Based on the obtained results, ultrasound-assisted extraction (UAE) of the raspberry pomace maximized the yield in terms of total phenolics (27.79 mg/L GAE), flavonoids (8.02 mg/g QE), and anthocyanins (7.13 mg/L C3G Eq), particularly caffeic (19.17 µg/g), chlorogenic (3.56 µg/g), ellagic (105.52 µg/g), and gallic acids (8.75 µg/g). Moreover, UAE ensured higher antioxidant potential of the obtained extract, in comparison with conventional maceration (CM), in terms of FRAP (1002.72 µmol/L) and DPPH assays (969.71 µmol/mL vit C Eq; 567.00 µmol/100 g Trolox Eq). On the other hand, maceration maximizes the yield of quercetin and p-coumaric acid extraction from the raspberry fruit pomace.

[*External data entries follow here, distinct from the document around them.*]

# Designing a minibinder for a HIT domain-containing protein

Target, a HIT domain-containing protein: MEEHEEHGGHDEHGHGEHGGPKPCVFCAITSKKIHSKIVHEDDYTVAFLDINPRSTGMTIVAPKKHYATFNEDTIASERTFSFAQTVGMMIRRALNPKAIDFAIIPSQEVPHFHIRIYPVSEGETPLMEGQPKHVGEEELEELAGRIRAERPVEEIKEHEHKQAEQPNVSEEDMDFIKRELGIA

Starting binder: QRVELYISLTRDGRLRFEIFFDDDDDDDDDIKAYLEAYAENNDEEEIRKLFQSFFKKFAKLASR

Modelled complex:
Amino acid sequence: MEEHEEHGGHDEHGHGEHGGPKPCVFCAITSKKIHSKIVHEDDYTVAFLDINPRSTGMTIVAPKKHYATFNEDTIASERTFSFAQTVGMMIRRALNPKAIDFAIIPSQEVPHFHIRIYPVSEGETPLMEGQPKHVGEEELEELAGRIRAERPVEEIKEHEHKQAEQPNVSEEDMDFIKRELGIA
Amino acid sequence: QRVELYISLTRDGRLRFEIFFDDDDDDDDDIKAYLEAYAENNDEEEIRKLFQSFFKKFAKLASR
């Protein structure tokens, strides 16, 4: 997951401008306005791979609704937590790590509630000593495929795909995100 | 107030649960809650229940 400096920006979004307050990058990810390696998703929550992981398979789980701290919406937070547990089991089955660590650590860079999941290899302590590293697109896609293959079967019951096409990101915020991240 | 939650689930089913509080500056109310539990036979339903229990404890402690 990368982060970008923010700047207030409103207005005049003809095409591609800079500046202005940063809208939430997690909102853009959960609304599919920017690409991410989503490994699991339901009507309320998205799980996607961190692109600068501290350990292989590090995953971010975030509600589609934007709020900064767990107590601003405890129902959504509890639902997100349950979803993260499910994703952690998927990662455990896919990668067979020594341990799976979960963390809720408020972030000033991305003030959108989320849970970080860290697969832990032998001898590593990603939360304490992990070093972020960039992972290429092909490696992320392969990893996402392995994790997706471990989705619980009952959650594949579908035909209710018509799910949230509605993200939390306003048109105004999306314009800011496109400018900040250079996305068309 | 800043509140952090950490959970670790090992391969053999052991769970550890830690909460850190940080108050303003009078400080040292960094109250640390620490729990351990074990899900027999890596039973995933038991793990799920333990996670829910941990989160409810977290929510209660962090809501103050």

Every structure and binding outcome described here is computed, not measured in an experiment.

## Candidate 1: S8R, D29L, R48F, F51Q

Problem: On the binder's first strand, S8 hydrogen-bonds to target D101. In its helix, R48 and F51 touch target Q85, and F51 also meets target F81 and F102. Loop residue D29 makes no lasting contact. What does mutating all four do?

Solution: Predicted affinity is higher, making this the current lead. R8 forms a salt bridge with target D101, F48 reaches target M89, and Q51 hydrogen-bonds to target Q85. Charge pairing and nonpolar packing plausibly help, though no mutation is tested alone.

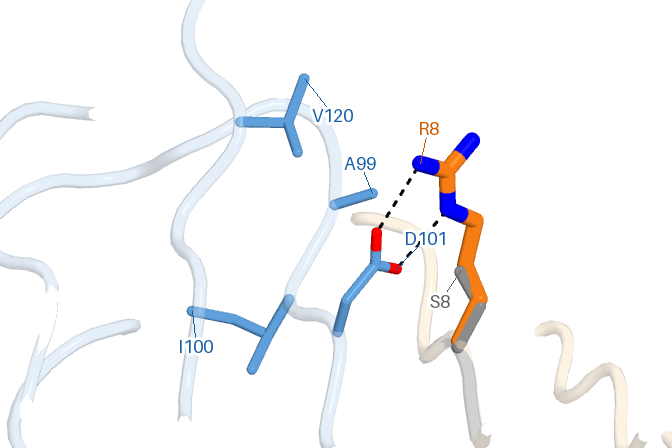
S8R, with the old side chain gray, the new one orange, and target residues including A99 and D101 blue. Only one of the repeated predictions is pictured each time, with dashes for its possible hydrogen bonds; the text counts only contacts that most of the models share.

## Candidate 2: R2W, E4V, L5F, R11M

Considering the general lack of precautionary measures in developing countries, and that fruit and vegetable processing generates large quantities of biowaste and places a significant burden on the environment, the obtained results have both local and international significance. One can argue that the bioactive and functional molecules of raspberry fruit are already discussed in the literature and that the obtained results are based on common extraction methods. Nevertheless, due to the specific environmental conditions, this evaluation study of raspberry fruit harvested in Montenegro (in the Mediterranean region) supports the increasing body of evidence about the RFP chemical profile and biological potential. Therefore, RFP deserves to be more valorized in the future as a source of retrievable bioactive compounds and fiber, and more frequently an object of research interest in the field of nutraceuticals, food preservation, and functional food.